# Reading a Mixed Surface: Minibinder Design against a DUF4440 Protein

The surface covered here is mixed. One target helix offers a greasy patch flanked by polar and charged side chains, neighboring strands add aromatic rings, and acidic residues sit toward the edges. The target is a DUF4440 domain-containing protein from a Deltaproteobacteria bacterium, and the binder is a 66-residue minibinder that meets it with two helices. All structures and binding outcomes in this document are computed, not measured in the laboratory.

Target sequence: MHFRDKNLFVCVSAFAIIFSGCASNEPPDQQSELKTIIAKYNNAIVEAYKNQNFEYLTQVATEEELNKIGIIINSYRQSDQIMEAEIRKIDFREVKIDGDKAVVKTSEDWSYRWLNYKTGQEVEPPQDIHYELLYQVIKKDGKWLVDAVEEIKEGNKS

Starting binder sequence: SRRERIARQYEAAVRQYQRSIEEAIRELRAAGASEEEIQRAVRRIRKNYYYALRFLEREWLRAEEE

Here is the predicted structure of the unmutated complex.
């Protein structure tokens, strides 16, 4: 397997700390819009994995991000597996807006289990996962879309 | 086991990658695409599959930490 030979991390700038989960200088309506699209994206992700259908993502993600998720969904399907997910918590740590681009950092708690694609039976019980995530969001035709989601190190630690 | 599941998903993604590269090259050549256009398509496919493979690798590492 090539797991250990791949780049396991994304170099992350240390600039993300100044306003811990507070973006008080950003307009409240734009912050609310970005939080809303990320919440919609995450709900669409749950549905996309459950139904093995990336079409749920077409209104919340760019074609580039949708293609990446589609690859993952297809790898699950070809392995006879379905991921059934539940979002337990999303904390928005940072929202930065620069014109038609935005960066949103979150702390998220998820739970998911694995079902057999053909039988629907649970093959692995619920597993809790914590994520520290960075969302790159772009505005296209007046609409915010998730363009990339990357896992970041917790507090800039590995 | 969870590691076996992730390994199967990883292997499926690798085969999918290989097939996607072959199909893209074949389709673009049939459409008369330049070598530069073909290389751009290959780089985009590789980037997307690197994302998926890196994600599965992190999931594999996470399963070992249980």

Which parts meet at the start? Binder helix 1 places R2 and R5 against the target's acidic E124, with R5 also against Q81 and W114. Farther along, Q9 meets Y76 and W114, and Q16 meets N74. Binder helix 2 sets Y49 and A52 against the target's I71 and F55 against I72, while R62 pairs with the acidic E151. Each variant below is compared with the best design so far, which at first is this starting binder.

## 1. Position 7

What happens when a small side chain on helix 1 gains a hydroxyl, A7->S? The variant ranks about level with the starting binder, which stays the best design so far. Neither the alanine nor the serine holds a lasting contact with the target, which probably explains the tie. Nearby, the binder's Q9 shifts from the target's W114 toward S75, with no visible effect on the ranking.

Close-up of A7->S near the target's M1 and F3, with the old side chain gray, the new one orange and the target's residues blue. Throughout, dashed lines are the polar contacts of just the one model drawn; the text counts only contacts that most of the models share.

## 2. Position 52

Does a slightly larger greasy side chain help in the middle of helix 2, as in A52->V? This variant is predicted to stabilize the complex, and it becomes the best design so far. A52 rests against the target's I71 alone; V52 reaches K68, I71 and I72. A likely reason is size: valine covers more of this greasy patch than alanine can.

------------------------------

* **Exercise description**:
Lines of the material that contain the word "against" are to be gathered.

* **Response**:
# Reading a Mixed Surface: Minibinder Design against a DUF4440 Protein
Which parts meet at the start? Binder helix 1 places R2 and R5 against the target's acidic E124, with R5 also against Q81 and W114. Farther along, Q9 meets Y76 and W114, and Q16 meets N74. Binder helix 2 sets Y49 and A52 against the target's I71 and F55 against I72, while R62 pairs with the acidic E151. Each variant below is compared with the best design so far, which at first is this starting binder.
Does a slightly larger greasy side chain help in the middle of helix 2, as in A52->V? This variant is predicted to stabilize the complex, and it becomes the best design so far. A52 rests against the target's I71 alone; V52 reaches K68, I71 and I72. A likely reason is size: valine covers more of this greasy patch than alanine can.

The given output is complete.